- **Stored entries**:
────────────────
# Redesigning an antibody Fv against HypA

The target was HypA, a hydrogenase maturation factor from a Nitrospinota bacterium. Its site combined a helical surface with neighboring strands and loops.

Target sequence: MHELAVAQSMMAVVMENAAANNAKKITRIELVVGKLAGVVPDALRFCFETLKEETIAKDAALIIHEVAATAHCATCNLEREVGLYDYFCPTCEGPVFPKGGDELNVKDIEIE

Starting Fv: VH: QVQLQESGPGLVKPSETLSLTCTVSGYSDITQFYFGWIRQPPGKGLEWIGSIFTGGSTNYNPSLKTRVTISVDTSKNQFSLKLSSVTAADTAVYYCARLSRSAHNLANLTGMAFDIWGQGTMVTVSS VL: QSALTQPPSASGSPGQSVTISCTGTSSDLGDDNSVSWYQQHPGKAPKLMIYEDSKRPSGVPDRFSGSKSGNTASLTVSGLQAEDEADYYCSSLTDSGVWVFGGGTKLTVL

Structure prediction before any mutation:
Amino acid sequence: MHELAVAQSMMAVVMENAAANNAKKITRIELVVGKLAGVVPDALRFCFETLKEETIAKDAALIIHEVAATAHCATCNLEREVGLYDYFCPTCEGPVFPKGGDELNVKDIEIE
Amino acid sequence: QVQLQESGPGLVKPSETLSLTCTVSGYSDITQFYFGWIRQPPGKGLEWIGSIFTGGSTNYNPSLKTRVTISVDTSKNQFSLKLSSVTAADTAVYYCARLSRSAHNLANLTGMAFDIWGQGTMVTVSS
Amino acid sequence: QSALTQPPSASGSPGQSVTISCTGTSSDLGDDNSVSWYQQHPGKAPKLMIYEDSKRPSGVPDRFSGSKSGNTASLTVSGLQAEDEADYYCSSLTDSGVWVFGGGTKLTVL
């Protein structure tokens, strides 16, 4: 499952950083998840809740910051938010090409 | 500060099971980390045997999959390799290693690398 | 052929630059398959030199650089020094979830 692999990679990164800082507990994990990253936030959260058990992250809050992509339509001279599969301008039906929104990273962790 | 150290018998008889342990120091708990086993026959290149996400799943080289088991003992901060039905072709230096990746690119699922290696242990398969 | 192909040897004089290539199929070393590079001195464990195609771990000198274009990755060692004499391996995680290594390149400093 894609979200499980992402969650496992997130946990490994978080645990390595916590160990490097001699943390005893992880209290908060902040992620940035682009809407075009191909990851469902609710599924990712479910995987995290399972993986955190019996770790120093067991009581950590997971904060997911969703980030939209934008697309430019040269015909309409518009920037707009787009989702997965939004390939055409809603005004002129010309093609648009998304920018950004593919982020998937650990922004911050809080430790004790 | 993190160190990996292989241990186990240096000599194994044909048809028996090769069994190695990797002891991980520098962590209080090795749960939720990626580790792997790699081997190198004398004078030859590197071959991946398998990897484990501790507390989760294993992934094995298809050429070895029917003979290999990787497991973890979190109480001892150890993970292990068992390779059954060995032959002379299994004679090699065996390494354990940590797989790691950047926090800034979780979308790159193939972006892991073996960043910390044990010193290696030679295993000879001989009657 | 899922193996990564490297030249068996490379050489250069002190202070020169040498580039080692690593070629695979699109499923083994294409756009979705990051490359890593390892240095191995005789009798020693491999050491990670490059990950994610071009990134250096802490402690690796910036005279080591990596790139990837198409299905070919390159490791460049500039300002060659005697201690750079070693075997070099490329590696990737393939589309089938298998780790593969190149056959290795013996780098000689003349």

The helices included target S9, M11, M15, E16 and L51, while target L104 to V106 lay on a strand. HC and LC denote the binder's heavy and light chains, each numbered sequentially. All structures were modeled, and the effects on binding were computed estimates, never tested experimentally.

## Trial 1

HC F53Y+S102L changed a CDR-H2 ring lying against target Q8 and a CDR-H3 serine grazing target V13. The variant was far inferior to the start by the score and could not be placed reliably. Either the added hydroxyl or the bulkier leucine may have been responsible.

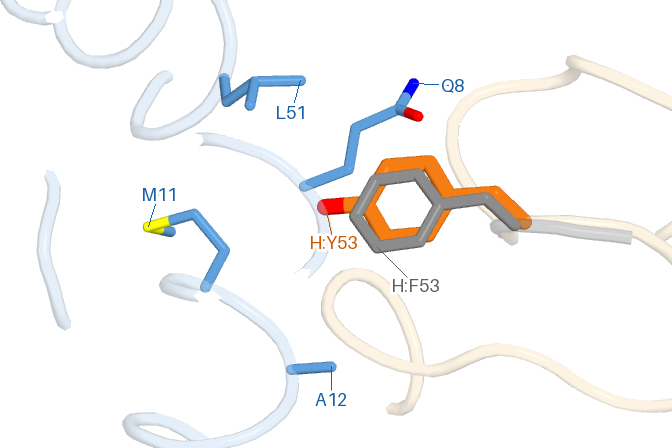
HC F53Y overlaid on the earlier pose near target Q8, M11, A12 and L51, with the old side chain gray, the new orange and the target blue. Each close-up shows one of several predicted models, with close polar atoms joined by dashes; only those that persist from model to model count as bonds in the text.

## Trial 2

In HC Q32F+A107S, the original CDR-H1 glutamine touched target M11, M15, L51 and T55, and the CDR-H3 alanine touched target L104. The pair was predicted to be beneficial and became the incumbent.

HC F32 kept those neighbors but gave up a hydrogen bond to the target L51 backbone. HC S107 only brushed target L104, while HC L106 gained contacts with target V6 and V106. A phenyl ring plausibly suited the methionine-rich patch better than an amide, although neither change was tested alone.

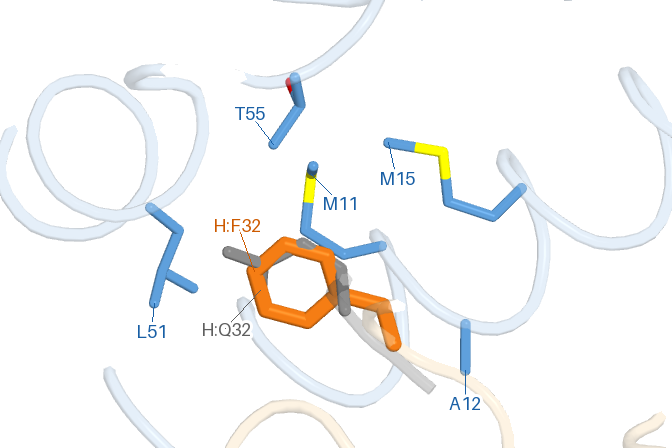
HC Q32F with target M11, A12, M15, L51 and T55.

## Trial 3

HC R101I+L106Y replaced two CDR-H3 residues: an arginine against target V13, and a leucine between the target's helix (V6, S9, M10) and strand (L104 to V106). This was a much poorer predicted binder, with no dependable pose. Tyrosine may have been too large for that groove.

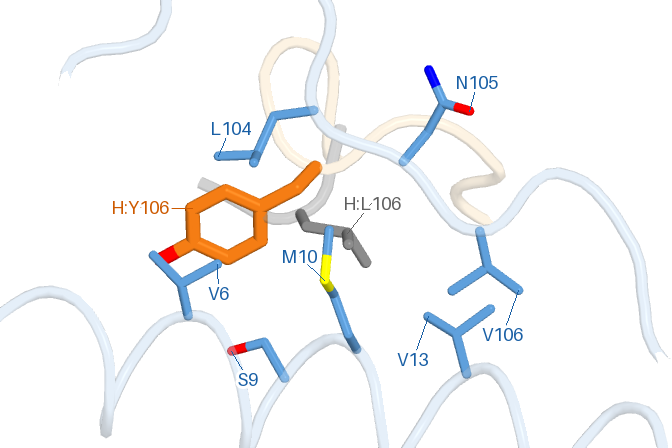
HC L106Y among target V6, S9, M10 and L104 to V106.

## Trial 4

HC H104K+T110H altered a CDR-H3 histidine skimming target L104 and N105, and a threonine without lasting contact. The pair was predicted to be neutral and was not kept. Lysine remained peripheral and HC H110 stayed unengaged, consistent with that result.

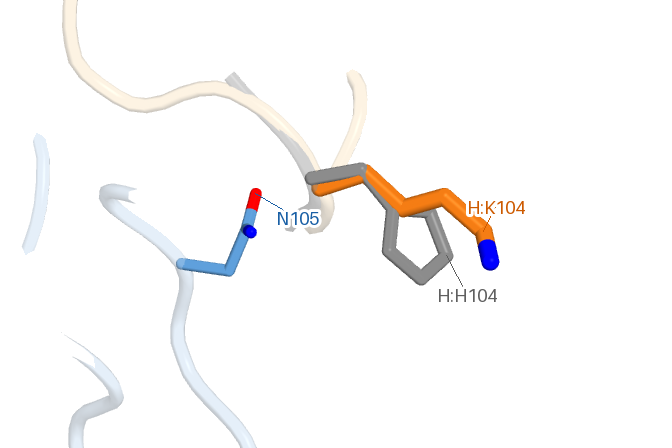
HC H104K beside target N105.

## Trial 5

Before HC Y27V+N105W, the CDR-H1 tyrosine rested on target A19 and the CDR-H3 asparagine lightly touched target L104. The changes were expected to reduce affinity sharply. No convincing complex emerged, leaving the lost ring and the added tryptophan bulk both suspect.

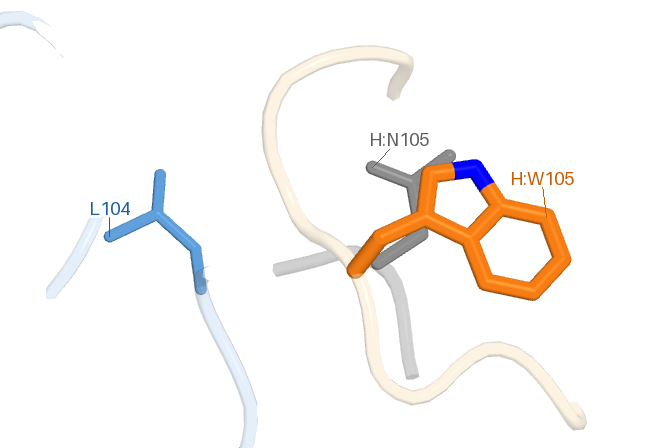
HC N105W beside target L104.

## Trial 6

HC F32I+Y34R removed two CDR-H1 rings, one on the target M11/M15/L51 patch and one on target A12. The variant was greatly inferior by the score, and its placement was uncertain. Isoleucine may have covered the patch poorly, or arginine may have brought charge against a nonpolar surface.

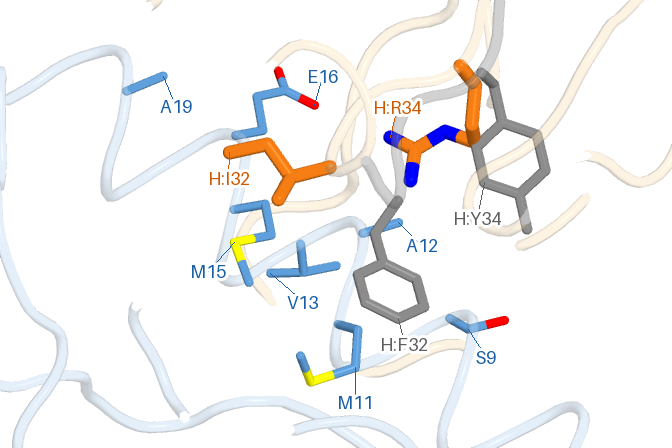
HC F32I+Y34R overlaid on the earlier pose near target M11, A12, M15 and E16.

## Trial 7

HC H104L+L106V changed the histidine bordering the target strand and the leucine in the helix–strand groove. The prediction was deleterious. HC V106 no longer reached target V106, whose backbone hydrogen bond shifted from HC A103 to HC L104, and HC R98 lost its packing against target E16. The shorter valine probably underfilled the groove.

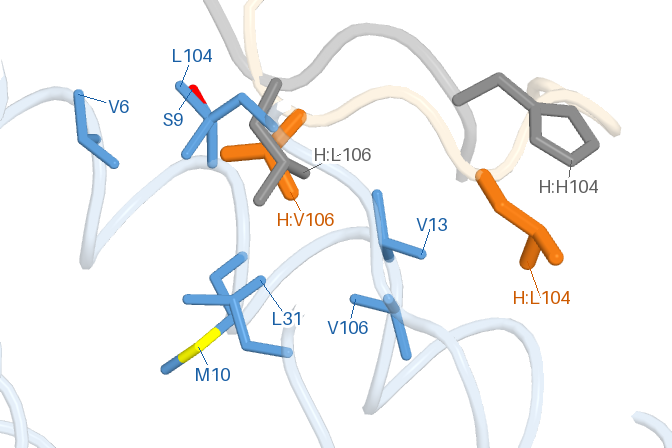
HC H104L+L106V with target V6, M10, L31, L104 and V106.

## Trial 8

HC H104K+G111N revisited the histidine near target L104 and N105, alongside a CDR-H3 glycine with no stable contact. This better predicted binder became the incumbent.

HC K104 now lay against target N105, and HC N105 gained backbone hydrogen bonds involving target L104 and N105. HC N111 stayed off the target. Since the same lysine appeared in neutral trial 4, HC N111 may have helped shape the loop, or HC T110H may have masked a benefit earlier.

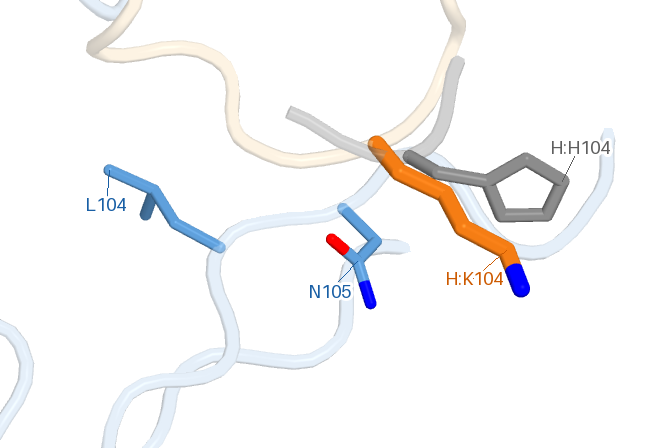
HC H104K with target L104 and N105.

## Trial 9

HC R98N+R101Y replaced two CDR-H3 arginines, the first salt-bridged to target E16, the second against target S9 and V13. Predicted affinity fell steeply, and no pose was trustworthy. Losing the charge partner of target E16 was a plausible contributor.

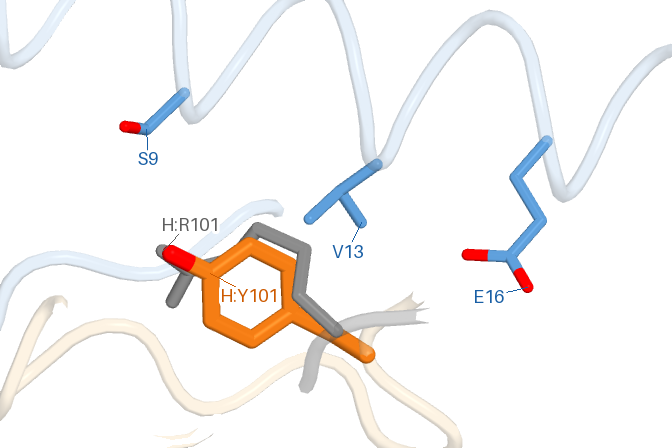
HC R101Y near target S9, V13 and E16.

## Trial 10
────────────────
- **WORK ORDER**: Nothing but the lines from the one containing "HC H104K+T110H altered" through the end of the entries is to be retyped, exactly as written and without pictures.

- **EXERCISE RESPONSE**:
HC H104K+T110H altered a CDR-H3 histidine skimming target L104 and N105, and a threonine without lasting contact. The pair was predicted to be neutral and was not kept. Lysine remained peripheral and HC H110 stayed unengaged, consistent with that result.

HC H104K beside target N105.

## Trial 5

Before HC Y27V+N105W, the CDR-H1 tyrosine rested on target A19 and the CDR-H3 asparagine lightly touched target L104. The changes were expected to reduce affinity sharply. No convincing complex emerged, leaving the lost ring and the added tryptophan bulk both suspect.

HC N105W beside target L104.

## Trial 6

HC F32I+Y34R removed two CDR-H1 rings, one on the target M11/M15/L51 patch and one on target A12. The variant was greatly inferior by the score, and its placement was uncertain. Isoleucine may have covered the patch poorly, or arginine may have brought charge against a nonpolar surface.

HC F32I+Y34R overlaid on the earlier pose near target M11, A12, M15 and E16.

## Trial 7

HC H104L+L106V changed the histidine bordering the target strand and the leucine in the helix–strand groove. The prediction was deleterious. HC V106 no longer reached target V106, whose backbone hydrogen bond shifted from HC A103 to HC L104, and HC R98 lost its packing against target E16. The shorter valine probably underfilled the groove.

HC H104L+L106V with target V6, M10, L31, L104 and V106.

## Trial 8

HC H104K+G111N revisited the histidine near target L104 and N105, alongside a CDR-H3 glycine with no stable contact. This better predicted binder became the incumbent.

HC K104 now lay against target N105, and HC N105 gained backbone hydrogen bonds involving target L104 and N105. HC N111 stayed off the target. Since the same lysine appeared in neutral trial 4, HC N111 may have helped shape the loop, or HC T110H may have masked a benefit earlier.

HC H104K with target L104 and N105.

## Trial 9

HC R98N+R101Y replaced two CDR-H3 arginines, the first salt-bridged to target E16, the second against target S9 and V13. Predicted affinity fell steeply, and no pose was trustworthy. Losing the charge partner of target E16 was a plausible contributor.

HC R101Y near target S9, V13 and E16.

## Trial 10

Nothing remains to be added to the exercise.